Moreover, the entitlement of individuals to enter the country may vary depending on their status. For those seeking entry who have no ties to the United States, intrusive border searches could also rest on the concept of consent, namely the Government’s absolute right to exclude the person from the United States. See, Kleindeist v. Mandel, 408 U.S. 753, 762 (1972) (holding that unadmitted and nonresident aliens have no constitutional right to enter the United States). There is presumably less of a right to absolutely exclude American citizens, lawful permanent residents, or perhaps even others who have merely established presence in the United States from returning to the United States, See See Kwong Hai Chew v. Colding, 344 U.S. 590, 598 n. 8 (1953); Landon v. Plasencia, 459 U.S. 21, 33–34 (1982); Washington v. Trump, 847 F.3d 1151, 1165 (9th Cir. 2017), cert. denied, Golden v. Washington, — U.S. —, 138 S.Ct. 448, (2017); Latif v.
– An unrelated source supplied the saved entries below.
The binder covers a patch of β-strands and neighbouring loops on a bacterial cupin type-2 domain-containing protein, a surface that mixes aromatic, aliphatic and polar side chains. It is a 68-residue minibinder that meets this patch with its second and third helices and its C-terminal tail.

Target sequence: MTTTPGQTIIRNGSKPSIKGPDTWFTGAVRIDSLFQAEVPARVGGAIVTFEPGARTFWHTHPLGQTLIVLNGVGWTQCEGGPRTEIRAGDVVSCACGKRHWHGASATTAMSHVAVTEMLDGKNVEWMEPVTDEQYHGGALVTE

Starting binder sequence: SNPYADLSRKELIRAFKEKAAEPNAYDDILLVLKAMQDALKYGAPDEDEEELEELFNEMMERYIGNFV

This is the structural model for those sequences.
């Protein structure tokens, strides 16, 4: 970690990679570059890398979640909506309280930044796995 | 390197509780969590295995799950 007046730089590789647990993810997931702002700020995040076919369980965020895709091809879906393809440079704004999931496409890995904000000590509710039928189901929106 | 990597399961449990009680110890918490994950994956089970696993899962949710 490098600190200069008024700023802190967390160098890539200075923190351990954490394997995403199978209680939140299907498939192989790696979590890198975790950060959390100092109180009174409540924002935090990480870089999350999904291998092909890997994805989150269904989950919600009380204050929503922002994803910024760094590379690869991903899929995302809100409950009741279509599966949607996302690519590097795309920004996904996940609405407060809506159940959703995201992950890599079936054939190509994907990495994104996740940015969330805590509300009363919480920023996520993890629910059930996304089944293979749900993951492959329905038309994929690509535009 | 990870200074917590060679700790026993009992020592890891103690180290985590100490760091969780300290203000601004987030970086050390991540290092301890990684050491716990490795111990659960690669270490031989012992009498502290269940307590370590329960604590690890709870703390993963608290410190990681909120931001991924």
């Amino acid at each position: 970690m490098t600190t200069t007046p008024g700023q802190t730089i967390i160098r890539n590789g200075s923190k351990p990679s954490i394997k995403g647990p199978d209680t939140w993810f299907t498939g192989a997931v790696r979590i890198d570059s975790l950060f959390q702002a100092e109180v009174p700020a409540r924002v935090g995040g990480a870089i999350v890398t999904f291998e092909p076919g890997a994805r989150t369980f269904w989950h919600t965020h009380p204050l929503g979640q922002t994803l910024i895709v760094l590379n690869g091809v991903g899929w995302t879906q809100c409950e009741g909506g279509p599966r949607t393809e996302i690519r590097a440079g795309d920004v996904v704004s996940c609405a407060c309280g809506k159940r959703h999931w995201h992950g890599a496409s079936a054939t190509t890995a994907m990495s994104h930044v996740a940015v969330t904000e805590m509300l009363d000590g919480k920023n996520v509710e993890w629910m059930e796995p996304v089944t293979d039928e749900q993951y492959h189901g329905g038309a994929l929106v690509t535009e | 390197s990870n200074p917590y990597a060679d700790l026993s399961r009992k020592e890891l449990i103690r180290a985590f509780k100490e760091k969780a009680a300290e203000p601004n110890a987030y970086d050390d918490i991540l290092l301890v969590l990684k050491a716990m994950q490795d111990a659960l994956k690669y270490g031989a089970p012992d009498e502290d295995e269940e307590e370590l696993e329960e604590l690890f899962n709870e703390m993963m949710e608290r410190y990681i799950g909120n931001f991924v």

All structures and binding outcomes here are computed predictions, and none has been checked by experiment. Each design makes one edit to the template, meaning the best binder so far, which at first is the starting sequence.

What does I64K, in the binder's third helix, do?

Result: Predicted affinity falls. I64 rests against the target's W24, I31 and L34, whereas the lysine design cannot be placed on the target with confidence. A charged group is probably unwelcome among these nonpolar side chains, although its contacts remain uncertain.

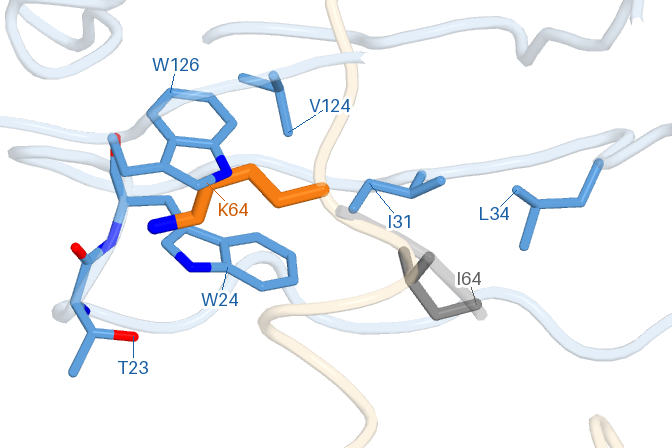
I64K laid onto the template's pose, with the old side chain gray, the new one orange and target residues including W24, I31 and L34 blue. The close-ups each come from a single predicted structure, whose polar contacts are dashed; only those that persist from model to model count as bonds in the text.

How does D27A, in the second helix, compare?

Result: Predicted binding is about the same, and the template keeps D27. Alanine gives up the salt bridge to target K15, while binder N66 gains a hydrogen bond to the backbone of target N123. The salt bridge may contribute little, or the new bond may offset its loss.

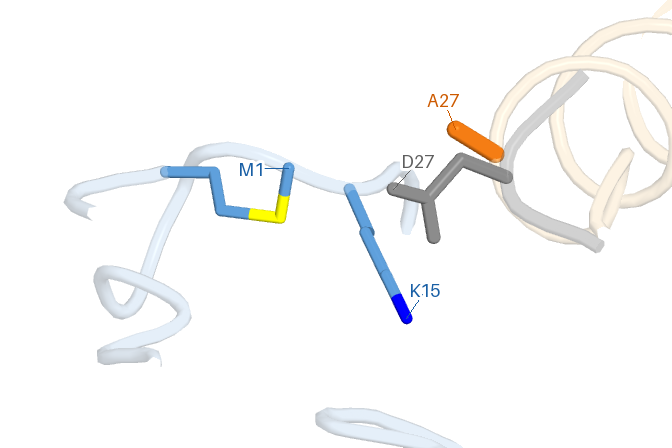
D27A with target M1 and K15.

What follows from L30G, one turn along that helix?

Holder, 28 F.Supp.3d 1134, 1148-50 (D. Ore. 2014), appeal dismissed, Dkt. 14‑36027 (9th Cir. Dec. 31, 2014)(finding liberty interest in international travel by airplane for plaintiffs who were either citizens or lawful permanent residents); see also, Trump v. International Refugee Assistance Project, — U.S. —, 137 S.Ct. 2080, 2088 (2017).
It is also not clear why the Government’s interest in who is departing from the United States is as great as its interest in who is entering the country. While the Supreme Court has not ruled on the issue, the Courts of Appeal have been consistent in refusing to distinguish entry and exit searches in terms of the border search doctrine. See, e.g., U.S. v. Oriakhi, 57 F.3d 1290, 1296 & n.3 (4th Cir. 1995)(citing cases); accord, Directive 3340-049A, §4 (same). This judicially-declared equivalence has been the subject of criticism. United States v. Ezeiruaku, 754 F. Supp. 420, 435-37 (E.D.Pa.1990), reversed, 936 F.2d 136 (3d Cir.1991); Harris J. Yale, Beyond The Border of Reasonableness: Exports, Imports And The Border Search Exception, 11 Hofstra L. Rev. 733 (1983). And even the justifications offered for exit searches, namely enforcement of currency and other export restrictions, see U.S. v. Oriakhi, 57 F.3d at 1296-97 (noting the “sovereign’s interest in regulating foreign commerce and, in particular, in regulating and controlling its currency”), have little to do with who can exit the country. Surely the risks of “undesirable” persons entering the United States is much more compelling than the risks associated with “undesirable” persons leaving the country. Whether or not such a diminished government interest is sufficient to justify exit searches in general, it surely makes the government’s interest less weighty in comparison with the considerable privacy interest in cell phones and other electronic devices.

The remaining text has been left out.